In them she complained the royal staffers' practice of unpacking visitors' travel bags had prompted her to leave behind her contraceptive equipment on a second overnight visit to Buckingham Palace. As a result, she conceived baby number four, Leo.
In England this story made headlines, because of Cherie Blair's apparent lack of discretion and tawdry use of the word "contraception".
In Australia, the collective headline was simply: "Prime Minister and wife had it off in Buckingham Palace!"
I love this country.
Surely having sex as a guest in the palace is the blue-blood version of the Mile High Club? My sister and I used to get the giggles just talking about the Queen doing a royal wee, but imagine getting your rocks off in her spare room!
But perhaps Tony and Cherie's moments of royal lust weren't so much childishly impetuous as long-overdue and necessarily enterprising. After all, they were parents of three at the time (God bless them for even wanting sex) and so opportunities at home would have been thin on the ground.

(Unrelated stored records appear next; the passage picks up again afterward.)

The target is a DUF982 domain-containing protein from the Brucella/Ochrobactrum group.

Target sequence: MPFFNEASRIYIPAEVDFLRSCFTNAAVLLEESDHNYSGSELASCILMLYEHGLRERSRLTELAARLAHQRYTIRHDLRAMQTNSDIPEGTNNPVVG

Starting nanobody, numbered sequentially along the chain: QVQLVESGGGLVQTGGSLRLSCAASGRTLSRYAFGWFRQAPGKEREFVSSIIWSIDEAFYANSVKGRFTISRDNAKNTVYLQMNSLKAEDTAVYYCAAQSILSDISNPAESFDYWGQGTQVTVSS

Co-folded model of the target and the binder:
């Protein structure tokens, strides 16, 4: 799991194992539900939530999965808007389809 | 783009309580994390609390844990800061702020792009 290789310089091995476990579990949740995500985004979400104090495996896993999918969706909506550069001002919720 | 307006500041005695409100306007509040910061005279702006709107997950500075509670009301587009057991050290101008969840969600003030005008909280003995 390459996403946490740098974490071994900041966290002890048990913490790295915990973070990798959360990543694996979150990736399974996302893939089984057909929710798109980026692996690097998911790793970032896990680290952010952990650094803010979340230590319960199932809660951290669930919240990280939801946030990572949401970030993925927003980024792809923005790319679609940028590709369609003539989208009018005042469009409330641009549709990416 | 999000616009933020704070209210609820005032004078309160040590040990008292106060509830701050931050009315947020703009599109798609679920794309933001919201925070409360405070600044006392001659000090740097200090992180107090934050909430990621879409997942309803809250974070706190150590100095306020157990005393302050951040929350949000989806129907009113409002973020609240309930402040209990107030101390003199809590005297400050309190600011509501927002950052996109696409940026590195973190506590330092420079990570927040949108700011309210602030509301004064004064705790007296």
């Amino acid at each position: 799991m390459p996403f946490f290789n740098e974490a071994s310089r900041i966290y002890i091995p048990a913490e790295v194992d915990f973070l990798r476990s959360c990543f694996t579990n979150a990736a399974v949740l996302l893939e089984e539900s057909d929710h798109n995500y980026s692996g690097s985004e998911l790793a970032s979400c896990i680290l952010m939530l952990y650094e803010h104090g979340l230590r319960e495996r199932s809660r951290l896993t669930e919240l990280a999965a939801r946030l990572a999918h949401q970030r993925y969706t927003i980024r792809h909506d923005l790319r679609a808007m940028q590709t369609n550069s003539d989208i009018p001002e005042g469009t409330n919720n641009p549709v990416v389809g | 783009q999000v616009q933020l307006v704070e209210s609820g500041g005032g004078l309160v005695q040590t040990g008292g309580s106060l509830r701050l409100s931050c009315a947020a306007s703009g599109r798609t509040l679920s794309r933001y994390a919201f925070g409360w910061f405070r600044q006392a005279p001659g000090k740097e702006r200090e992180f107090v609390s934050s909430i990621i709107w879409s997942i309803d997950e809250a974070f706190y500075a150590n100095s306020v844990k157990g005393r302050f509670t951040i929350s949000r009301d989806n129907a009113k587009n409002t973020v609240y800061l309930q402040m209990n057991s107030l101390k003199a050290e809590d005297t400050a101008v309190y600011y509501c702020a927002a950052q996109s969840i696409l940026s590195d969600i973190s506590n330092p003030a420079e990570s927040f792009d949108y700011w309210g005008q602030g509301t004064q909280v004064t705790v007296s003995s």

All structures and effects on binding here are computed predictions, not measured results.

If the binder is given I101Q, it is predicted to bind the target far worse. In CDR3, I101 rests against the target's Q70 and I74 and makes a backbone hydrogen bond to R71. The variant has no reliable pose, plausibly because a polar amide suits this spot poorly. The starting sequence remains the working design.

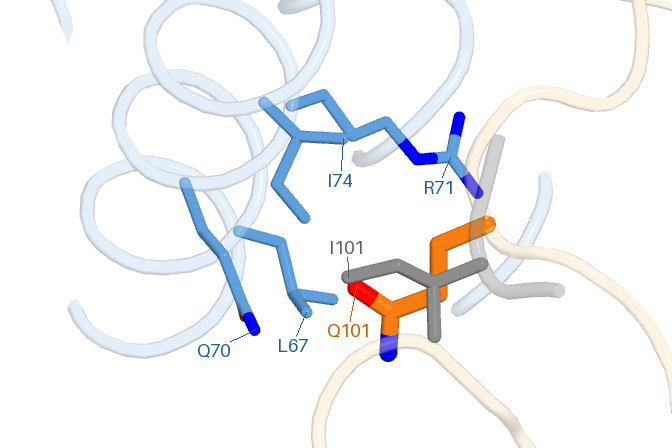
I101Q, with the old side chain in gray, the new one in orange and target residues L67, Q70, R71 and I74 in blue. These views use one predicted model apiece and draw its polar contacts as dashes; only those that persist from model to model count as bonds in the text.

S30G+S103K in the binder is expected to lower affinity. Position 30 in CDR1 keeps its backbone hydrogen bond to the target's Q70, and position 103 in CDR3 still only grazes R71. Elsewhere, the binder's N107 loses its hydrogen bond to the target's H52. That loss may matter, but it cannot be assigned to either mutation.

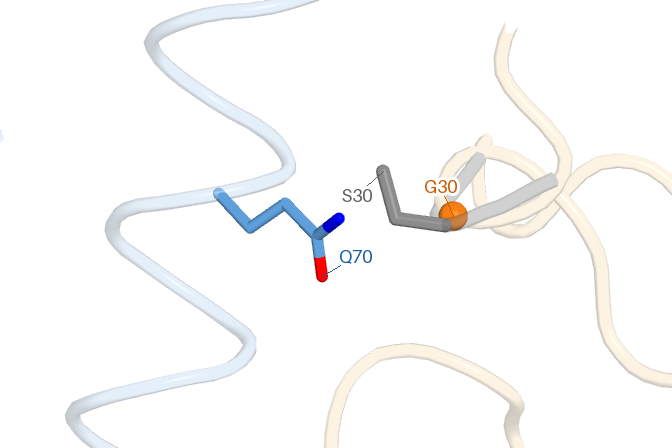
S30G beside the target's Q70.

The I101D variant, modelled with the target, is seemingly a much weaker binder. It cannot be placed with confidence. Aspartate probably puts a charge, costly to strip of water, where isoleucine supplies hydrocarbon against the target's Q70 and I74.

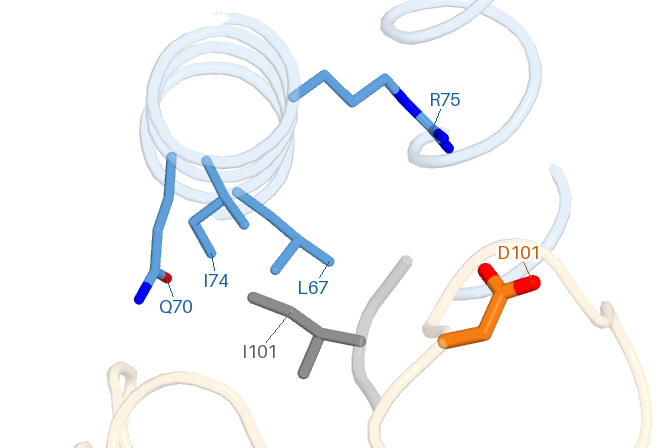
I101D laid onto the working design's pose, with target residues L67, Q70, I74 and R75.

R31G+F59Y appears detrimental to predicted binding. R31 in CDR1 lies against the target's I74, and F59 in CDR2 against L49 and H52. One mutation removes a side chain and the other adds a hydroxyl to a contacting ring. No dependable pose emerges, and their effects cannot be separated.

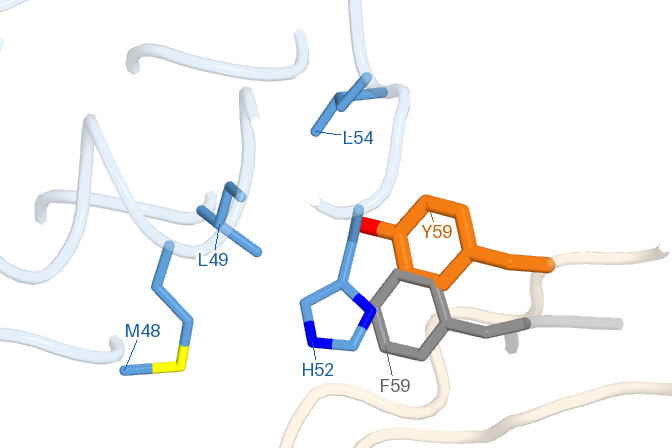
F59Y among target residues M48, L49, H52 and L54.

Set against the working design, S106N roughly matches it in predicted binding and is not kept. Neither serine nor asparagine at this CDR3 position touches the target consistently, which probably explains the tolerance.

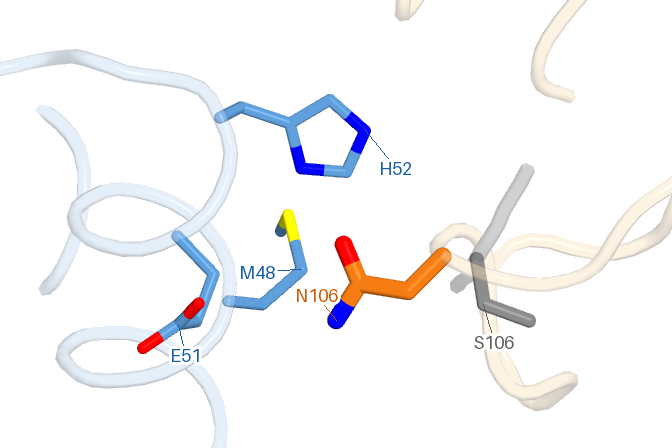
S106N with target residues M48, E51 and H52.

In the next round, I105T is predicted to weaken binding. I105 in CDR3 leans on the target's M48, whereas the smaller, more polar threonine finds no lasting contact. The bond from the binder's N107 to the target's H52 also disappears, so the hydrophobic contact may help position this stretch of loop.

Tony and Cherie would have been flat-out managing the occasional friendly text message, let alone an uninterrupted roll in the hay.
In Buckingham Palace - and I so get this - the Blairs spied an all-too-rare night off, not to mention the nation's best security keeping guard over the bedroom door. Frankly, not to have made love in that setting would have been wildly irresponsible.
I pondered the Blairs' royal dalliance when recently my husband and I attempted to share a tender moment at some ungodly hour. Yes, it was one of those special times in a marriage when, each now nursing aging bladders and all manner of stress-related sleeping issues, we successively returned from trips to the loo, tossed and turned, couldn't get back to sleep and eventually, "Soooo how about it?" we murmured.
Within seconds, a scream rang out from the toddler's room - his precious Spiderman pencil case was lost among the bed sheets.
Case solved (or found, as it were), we got back to business, only to suddenly find Miss Four at the corner of the bed, wanting to know when it would be okay to start riding her bike.
"When it's light," my husband replied, wrenching the doona up to his neck.
The littlies proceeded to tag-team with all manner of rude interruptions until finally my eldest awoke, noticed our door shut and wisely offered to make the kids' breakfast. Which is to say her corrupt offer was: "Hey, I'll give you guys a few minutes' peace if I can make pancakes and milkshakes and anything else my heart desires."
Much unpleasant kitchen noise ensued until suddenly Miss 12 banged on the door and declared a state of emergency.
But it was not a fire I discovered upon my (scantily clad) exit - rather the evidence of my toilet-training toddler's abrupt desire to poo on the back deck. It was 6am.
I may well have to visit the palace myself in the next few years if I've any hope of seeing those crown jewels.